## TRY IT
Below are some records. Return exactly the lines from the one with "Serine 52 to leucine and asparagine 53 to proline are" to the one with "Round 2 changed", and nothing else.

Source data
↓

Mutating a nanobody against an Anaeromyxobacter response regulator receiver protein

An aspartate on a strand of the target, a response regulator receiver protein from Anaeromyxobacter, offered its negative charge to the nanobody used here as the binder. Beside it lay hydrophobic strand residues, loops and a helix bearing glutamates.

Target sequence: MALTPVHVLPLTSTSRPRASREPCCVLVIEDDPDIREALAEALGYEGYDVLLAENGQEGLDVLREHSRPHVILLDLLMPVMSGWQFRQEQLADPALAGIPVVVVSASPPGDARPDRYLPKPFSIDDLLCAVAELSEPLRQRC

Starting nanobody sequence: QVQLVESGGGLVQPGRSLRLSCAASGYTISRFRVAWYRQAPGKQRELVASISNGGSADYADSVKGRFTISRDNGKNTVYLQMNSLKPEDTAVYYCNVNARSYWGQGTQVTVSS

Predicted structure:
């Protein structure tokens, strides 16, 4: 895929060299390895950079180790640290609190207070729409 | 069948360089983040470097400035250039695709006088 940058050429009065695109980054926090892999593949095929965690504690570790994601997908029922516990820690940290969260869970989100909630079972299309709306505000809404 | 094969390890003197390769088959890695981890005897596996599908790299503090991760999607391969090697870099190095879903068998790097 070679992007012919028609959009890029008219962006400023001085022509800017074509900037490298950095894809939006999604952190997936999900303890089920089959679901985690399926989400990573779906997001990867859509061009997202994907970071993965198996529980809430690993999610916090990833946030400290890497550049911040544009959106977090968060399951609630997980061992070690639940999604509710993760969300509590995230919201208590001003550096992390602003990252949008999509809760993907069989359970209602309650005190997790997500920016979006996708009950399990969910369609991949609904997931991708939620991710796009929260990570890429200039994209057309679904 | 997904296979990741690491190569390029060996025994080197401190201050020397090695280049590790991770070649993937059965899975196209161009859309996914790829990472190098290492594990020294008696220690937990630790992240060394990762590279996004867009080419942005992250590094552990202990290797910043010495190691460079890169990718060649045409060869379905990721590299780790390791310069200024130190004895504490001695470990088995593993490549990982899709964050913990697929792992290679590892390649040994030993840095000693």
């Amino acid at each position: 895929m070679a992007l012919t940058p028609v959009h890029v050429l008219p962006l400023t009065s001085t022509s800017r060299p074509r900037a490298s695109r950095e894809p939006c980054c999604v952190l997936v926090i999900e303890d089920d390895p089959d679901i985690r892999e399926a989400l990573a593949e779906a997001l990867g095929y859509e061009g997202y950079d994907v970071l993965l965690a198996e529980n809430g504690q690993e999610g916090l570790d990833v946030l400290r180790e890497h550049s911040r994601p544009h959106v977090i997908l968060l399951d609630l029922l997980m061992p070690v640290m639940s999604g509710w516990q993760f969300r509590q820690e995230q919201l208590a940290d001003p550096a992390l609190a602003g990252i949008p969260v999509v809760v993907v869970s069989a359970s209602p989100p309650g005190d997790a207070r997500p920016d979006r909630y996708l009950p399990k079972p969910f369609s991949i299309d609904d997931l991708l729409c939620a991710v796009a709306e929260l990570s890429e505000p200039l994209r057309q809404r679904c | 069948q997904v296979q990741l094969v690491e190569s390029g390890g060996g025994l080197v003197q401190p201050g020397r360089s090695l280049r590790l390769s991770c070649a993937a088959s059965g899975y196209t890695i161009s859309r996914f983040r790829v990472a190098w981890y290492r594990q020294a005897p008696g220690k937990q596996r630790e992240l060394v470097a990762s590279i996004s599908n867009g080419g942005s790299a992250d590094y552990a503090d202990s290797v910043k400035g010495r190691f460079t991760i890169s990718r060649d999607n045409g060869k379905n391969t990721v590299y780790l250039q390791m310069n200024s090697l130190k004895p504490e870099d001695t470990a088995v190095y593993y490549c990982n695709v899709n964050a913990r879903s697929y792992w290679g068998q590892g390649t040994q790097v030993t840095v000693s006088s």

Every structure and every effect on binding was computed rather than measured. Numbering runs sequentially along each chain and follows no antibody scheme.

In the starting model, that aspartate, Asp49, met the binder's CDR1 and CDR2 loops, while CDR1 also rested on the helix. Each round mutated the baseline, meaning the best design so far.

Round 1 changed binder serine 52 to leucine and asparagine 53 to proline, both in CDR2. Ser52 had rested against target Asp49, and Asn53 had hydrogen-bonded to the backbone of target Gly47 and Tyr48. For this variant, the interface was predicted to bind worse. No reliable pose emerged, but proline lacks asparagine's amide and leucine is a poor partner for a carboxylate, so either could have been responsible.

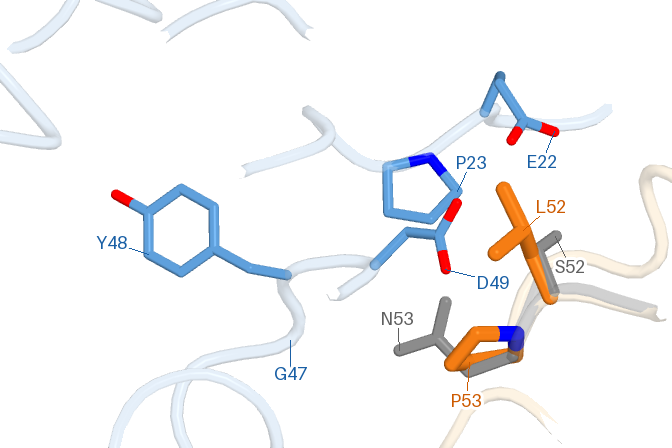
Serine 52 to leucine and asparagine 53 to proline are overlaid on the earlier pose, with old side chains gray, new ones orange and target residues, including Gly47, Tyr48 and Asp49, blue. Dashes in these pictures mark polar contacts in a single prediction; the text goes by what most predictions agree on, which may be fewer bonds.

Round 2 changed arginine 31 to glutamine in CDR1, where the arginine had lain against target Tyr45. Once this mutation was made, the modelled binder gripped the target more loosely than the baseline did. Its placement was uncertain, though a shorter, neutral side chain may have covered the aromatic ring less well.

↑
↓

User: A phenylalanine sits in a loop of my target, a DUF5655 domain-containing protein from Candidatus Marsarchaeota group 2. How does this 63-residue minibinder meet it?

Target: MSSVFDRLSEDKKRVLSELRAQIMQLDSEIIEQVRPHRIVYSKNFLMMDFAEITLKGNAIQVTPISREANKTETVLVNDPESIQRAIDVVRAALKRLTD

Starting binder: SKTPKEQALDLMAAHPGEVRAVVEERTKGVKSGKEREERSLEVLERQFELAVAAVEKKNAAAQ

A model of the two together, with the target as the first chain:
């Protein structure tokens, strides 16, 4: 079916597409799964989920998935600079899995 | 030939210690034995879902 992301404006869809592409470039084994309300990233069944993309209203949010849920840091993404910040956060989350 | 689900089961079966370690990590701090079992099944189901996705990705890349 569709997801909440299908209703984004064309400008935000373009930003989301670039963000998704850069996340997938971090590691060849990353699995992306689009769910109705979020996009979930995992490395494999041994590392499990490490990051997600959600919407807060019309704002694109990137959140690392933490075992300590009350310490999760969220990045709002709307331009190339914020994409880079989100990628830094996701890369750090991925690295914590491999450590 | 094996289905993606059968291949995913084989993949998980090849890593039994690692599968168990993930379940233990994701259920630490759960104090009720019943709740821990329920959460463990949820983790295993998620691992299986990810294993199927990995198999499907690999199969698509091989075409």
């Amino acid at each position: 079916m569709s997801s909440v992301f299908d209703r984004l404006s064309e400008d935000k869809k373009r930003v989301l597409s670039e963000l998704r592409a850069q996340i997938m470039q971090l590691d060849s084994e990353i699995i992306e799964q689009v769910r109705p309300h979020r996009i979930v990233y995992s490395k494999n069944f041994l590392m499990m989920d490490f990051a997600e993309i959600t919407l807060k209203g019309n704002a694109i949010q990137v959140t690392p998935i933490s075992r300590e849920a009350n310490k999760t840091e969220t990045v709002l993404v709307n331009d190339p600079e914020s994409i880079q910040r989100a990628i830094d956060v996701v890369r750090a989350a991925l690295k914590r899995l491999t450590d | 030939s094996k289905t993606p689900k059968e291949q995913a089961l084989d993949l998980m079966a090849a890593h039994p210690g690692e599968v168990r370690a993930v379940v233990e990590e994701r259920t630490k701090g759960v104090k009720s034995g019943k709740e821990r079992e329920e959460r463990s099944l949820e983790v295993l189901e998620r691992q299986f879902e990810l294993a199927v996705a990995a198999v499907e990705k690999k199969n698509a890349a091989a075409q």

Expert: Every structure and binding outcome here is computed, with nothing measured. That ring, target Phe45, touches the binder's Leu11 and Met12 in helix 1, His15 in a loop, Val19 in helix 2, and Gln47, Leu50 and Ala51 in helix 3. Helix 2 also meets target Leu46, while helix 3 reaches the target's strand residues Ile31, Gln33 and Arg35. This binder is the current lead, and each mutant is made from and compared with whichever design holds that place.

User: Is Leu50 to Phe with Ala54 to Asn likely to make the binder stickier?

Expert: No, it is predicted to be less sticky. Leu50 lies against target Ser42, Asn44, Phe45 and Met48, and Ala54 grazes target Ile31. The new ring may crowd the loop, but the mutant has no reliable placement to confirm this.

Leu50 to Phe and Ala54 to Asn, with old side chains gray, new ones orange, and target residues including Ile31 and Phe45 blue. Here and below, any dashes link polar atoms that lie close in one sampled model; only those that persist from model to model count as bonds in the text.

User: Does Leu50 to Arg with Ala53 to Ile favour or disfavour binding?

↑

## WRITTEN RESPONSE
Serine 52 to leucine and asparagine 53 to proline are overlaid on the earlier pose, with old side chains gray, new ones orange and target residues, including Gly47, Tyr48 and Asp49, blue. Dashes in these pictures mark polar contacts in a single prediction; the text goes by what most predictions agree on, which may be fewer bonds.

Round 2 changed arginine 31 to glutamine in CDR1, where the arginine had lain against target Tyr45. Once this mutation was made, the modelled binder gripped the target more loosely than the baseline did. Its placement was uncertain, though a shorter, neutral side chain may have covered the aromatic ring less well.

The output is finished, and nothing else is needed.